> Dataset

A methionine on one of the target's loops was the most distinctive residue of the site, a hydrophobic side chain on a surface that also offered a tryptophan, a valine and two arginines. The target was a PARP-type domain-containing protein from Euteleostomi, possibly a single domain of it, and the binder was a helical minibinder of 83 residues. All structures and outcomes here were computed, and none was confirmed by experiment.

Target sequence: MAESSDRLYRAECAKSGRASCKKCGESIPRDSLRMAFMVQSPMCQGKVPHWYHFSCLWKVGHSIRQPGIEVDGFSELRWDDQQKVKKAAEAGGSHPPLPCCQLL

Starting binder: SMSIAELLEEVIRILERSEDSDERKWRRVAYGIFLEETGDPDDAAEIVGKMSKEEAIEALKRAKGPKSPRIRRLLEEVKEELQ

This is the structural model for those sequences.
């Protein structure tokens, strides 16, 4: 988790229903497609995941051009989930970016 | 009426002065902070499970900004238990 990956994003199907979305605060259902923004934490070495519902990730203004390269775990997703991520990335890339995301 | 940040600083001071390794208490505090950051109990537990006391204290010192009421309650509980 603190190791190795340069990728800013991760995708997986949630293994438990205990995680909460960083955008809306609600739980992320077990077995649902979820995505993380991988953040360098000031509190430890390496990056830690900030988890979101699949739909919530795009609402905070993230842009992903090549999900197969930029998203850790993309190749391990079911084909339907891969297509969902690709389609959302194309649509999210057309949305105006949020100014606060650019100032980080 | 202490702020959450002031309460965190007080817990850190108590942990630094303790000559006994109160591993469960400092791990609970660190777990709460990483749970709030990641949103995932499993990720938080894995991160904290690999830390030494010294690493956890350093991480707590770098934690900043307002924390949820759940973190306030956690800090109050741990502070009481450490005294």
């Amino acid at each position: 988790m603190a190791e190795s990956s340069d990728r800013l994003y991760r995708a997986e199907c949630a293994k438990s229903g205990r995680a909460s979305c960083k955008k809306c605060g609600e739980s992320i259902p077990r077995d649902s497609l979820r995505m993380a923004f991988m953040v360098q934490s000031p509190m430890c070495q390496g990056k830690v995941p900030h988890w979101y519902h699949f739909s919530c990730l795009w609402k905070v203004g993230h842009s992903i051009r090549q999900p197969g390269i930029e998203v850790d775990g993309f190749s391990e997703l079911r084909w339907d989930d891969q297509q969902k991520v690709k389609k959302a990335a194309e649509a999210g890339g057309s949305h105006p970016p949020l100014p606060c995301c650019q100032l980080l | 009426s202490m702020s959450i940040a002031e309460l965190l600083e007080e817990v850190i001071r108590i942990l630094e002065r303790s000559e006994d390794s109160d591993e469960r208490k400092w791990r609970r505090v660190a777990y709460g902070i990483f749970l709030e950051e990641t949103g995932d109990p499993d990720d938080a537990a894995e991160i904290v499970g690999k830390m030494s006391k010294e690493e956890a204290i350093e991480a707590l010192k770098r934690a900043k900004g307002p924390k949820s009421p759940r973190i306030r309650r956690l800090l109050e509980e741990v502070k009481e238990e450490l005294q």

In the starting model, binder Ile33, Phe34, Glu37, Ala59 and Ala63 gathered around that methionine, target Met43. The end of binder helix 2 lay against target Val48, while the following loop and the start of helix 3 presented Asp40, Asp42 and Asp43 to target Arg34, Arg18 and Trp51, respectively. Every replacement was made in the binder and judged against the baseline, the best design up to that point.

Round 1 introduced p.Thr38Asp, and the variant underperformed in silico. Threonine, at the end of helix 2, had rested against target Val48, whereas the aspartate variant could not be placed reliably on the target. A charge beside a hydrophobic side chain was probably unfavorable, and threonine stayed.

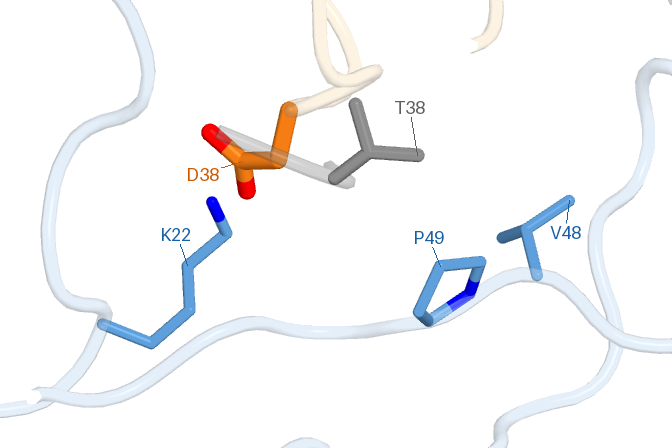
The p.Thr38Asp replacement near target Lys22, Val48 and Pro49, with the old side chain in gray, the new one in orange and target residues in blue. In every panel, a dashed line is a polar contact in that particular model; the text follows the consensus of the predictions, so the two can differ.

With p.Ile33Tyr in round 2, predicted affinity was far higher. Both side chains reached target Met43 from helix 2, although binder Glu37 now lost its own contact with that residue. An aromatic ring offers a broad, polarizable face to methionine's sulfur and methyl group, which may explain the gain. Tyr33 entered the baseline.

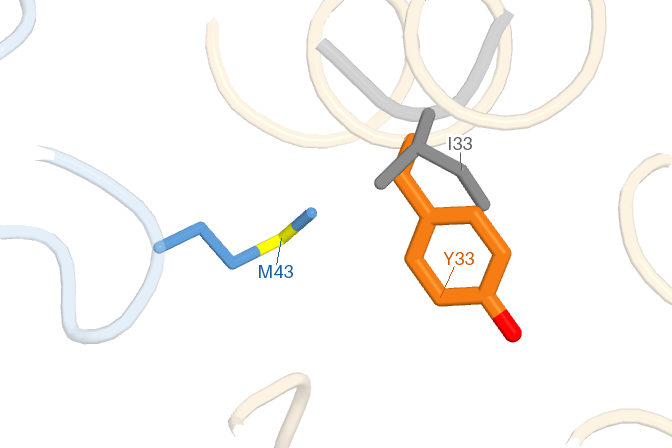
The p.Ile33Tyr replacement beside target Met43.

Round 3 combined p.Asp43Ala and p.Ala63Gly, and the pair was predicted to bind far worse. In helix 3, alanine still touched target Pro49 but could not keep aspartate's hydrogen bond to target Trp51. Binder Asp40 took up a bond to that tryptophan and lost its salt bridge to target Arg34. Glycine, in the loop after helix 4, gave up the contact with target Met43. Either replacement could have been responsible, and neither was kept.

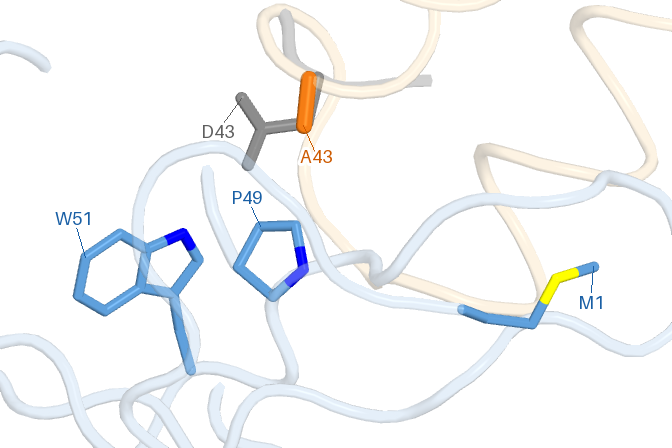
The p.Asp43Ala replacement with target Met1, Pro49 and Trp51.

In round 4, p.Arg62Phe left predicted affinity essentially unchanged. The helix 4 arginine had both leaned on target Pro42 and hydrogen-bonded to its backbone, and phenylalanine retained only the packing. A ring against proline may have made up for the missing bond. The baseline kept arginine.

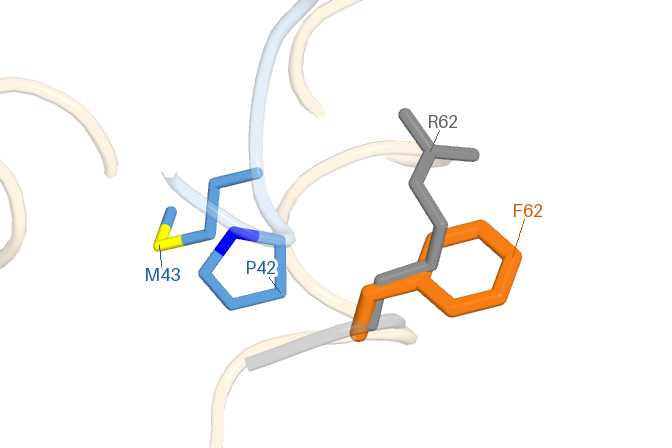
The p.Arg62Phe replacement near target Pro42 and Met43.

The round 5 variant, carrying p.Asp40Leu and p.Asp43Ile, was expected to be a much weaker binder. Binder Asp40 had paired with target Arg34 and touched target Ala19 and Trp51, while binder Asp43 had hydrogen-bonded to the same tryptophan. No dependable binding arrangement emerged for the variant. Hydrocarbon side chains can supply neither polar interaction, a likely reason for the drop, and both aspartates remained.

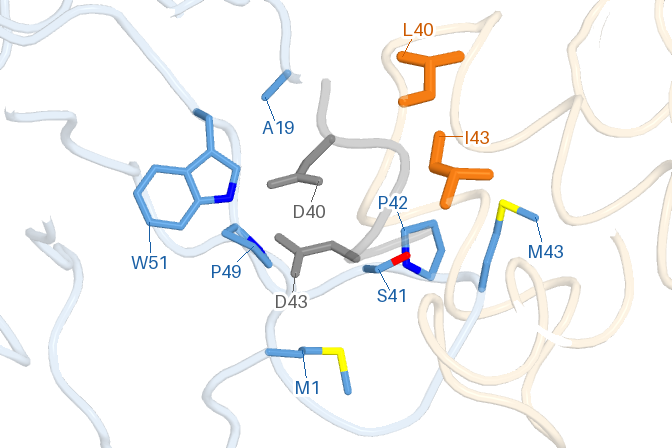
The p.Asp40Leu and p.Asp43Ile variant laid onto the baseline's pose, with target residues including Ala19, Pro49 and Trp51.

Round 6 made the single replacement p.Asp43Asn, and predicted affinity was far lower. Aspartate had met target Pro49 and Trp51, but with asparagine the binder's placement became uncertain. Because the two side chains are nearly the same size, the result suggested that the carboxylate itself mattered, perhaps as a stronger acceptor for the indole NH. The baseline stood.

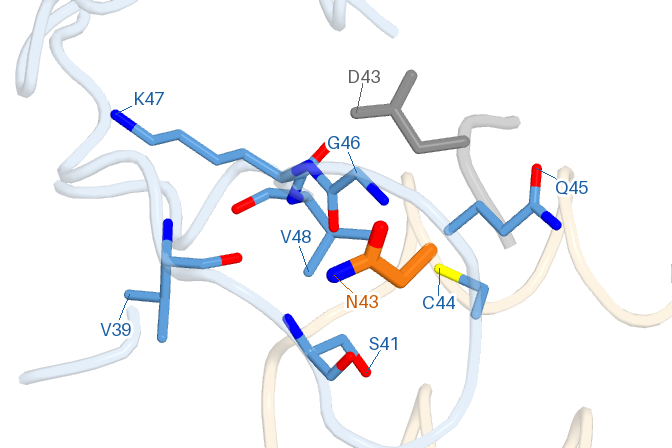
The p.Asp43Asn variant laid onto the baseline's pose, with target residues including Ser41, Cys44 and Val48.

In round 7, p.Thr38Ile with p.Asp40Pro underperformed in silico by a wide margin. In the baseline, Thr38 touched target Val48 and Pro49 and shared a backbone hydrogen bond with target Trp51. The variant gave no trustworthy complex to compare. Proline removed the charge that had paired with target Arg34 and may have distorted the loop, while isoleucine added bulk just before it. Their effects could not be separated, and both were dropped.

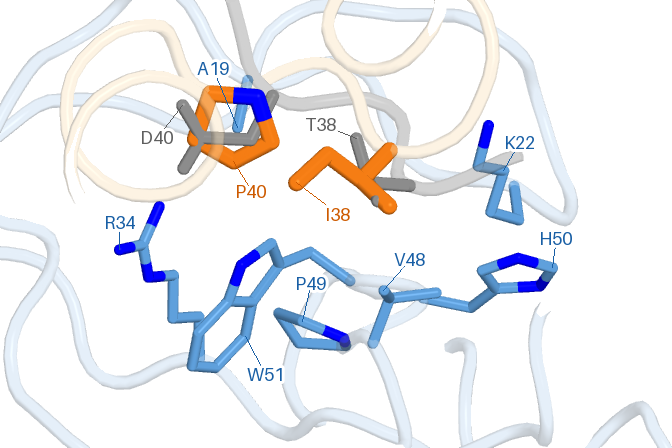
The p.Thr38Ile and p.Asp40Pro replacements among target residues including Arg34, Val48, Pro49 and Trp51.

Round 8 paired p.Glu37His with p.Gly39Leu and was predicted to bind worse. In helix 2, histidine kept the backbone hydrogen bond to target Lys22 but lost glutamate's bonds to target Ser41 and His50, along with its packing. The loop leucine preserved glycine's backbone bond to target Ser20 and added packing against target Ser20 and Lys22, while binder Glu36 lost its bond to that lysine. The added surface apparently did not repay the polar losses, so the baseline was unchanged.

> Exercise goal
Reproduce every record word for word. The copy must contain no pictures.

> Your response
A methionine on one of the target's loops was the most distinctive residue of the site, a hydrophobic side chain on a surface that also offered a tryptophan, a valine and two arginines. The target was a PARP-type domain-containing protein from Euteleostomi, possibly a single domain of it, and the binder was a helical minibinder of 83 residues. All structures and outcomes here were computed, and none was confirmed by experiment.

Target sequence: MAESSDRLYRAECAKSGRASCKKCGESIPRDSLRMAFMVQSPMCQGKVPHWYHFSCLWKVGHSIRQPGIEVDGFSELRWDDQQKVKKAAEAGGSHPPLPCCQLL

Starting binder: SMSIAELLEEVIRILERSEDSDERKWRRVAYGIFLEETGDPDDAAEIVGKMSKEEAIEALKRAKGPKSPRIRRLLEEVKEELQ

This is the structural model for those sequences.
């Protein structure tokens, strides 16, 4: 988790229903497609995941051009989930970016 | 009426002065902070499970900004238990 990956994003199907979305605060259902923004934490070495519902990730203004390269775990997703991520990335890339995301 | 940040600083001071390794208490505090950051109990537990006391204290010192009421309650509980 603190190791190795340069990728800013991760995708997986949630293994438990205990995680909460960083955008809306609600739980992320077990077995649902979820995505993380991988953040360098000031509190430890390496990056830690900030988890979101699949739909919530795009609402905070993230842009992903090549999900197969930029998203850790993309190749391990079911084909339907891969297509969902690709389609959302194309649509999210057309949305105006949020100014606060650019100032980080 | 202490702020959450002031309460965190007080817990850190108590942990630094303790000559006994109160591993469960400092791990609970660190777990709460990483749970709030990641949103995932499993990720938080894995991160904290690999830390030494010294690493956890350093991480707590770098934690900043307002924390949820759940973190306030956690800090109050741990502070009481450490005294």
């Amino acid at each position: 988790m603190a190791e190795s990956s340069d990728r800013l994003y991760r995708a997986e199907c949630a293994k438990s229903g205990r995680a909460s979305c960083k955008k809306c605060g609600e739980s992320i259902p077990r077995d649902s497609l979820r995505m993380a923004f991988m953040v360098q934490s000031p509190m430890c070495q390496g990056k830690v995941p900030h988890w979101y519902h699949f739909s919530c990730l795009w609402k905070v203004g993230h842009s992903i051009r090549q999900p197969g390269i930029e998203v850790d775990g993309f190749s391990e997703l079911r084909w339907d989930d891969q297509q969902k991520v690709k389609k959302a990335a194309e649509a999210g890339g057309s949305h105006p970016p949020l100014p606060c995301c650019q100032l980080l | 009426s202490m702020s959450i940040a002031e309460l965190l600083e007080e817990v850190i001071r108590i942990l630094e002065r303790s000559e006994d390794s109160d591993e469960r208490k400092w791990r609970r505090v660190a777990y709460g902070i990483f749970l709030e950051e990641t949103g995932d109990p499993d990720d938080a537990a894995e991160i904290v499970g690999k830390m030494s006391k010294e690493e956890a204290i350093e991480a707590l010192k770098r934690a900043k900004g307002p924390k949820s009421p759940r973190i306030r309650r956690l800090l109050e509980e741990v502070k009481e238990e450490l005294q």

In the starting model, binder Ile33, Phe34, Glu37, Ala59 and Ala63 gathered around that methionine, target Met43. The end of binder helix 2 lay against target Val48, while the following loop and the start of helix 3 presented Asp40, Asp42 and Asp43 to target Arg34, Arg18 and Trp51, respectively. Every replacement was made in the binder and judged against the baseline, the best design up to that point.

Round 1 introduced p.Thr38Asp, and the variant underperformed in silico. Threonine, at the end of helix 2, had rested against target Val48, whereas the aspartate variant could not be placed reliably on the target. A charge beside a hydrophobic side chain was probably unfavorable, and threonine stayed.

The p.Thr38Asp replacement near target Lys22, Val48 and Pro49, with the old side chain in gray, the new one in orange and target residues in blue. In every panel, a dashed line is a polar contact in that particular model; the text follows the consensus of the predictions, so the two can differ.

With p.Ile33Tyr in round 2, predicted affinity was far higher. Both side chains reached target Met43 from helix 2, although binder Glu37 now lost its own contact with that residue. An aromatic ring offers a broad, polarizable face to methionine's sulfur and methyl group, which may explain the gain. Tyr33 entered the baseline.

The p.Ile33Tyr replacement beside target Met43.

Round 3 combined p.Asp43Ala and p.Ala63Gly, and the pair was predicted to bind far worse. In helix 3, alanine still touched target Pro49 but could not keep aspartate's hydrogen bond to target Trp51. Binder Asp40 took up a bond to that tryptophan and lost its salt bridge to target Arg34. Glycine, in the loop after helix 4, gave up the contact with target Met43. Either replacement could have been responsible, and neither was kept.

The p.Asp43Ala replacement with target Met1, Pro49 and Trp51.

In round 4, p.Arg62Phe left predicted affinity essentially unchanged. The helix 4 arginine had both leaned on target Pro42 and hydrogen-bonded to its backbone, and phenylalanine retained only the packing. A ring against proline may have made up for the missing bond. The baseline kept arginine.

The p.Arg62Phe replacement near target Pro42 and Met43.

The round 5 variant, carrying p.Asp40Leu and p.Asp43Ile, was expected to be a much weaker binder. Binder Asp40 had paired with target Arg34 and touched target Ala19 and Trp51, while binder Asp43 had hydrogen-bonded to the same tryptophan. No dependable binding arrangement emerged for the variant. Hydrocarbon side chains can supply neither polar interaction, a likely reason for the drop, and both aspartates remained.

The p.Asp40Leu and p.Asp43Ile variant laid onto the baseline's pose, with target residues including Ala19, Pro49 and Trp51.

Round 6 made the single replacement p.Asp43Asn, and predicted affinity was far lower. Aspartate had met target Pro49 and Trp51, but with asparagine the binder's placement became uncertain. Because the two side chains are nearly the same size, the result suggested that the carboxylate itself mattered, perhaps as a stronger acceptor for the indole NH. The baseline stood.

The p.Asp43Asn variant laid onto the baseline's pose, with target residues including Ser41, Cys44 and Val48.

In round 7, p.Thr38Ile with p.Asp40Pro underperformed in silico by a wide margin. In the baseline, Thr38 touched target Val48 and Pro49 and shared a backbone hydrogen bond with target Trp51. The variant gave no trustworthy complex to compare. Proline removed the charge that had paired with target Arg34 and may have distorted the loop, while isoleucine added bulk just before it. Their effects could not be separated, and both were dropped.

The p.Thr38Ile and p.Asp40Pro replacements among target residues including Arg34, Val48, Pro49 and Trp51.

Round 8 paired p.Glu37His with p.Gly39Leu and was predicted to bind worse. In helix 2, histidine kept the backbone hydrogen bond to target Lys22 but lost glutamate's bonds to target Ser41 and His50, along with its packing. The loop leucine preserved glycine's backbone bond to target Ser20 and added packing against target Ser20 and Lys22, while binder Glu36 lost its bond to that lysine. The added surface apparently did not repay the polar losses, so the baseline was unchanged.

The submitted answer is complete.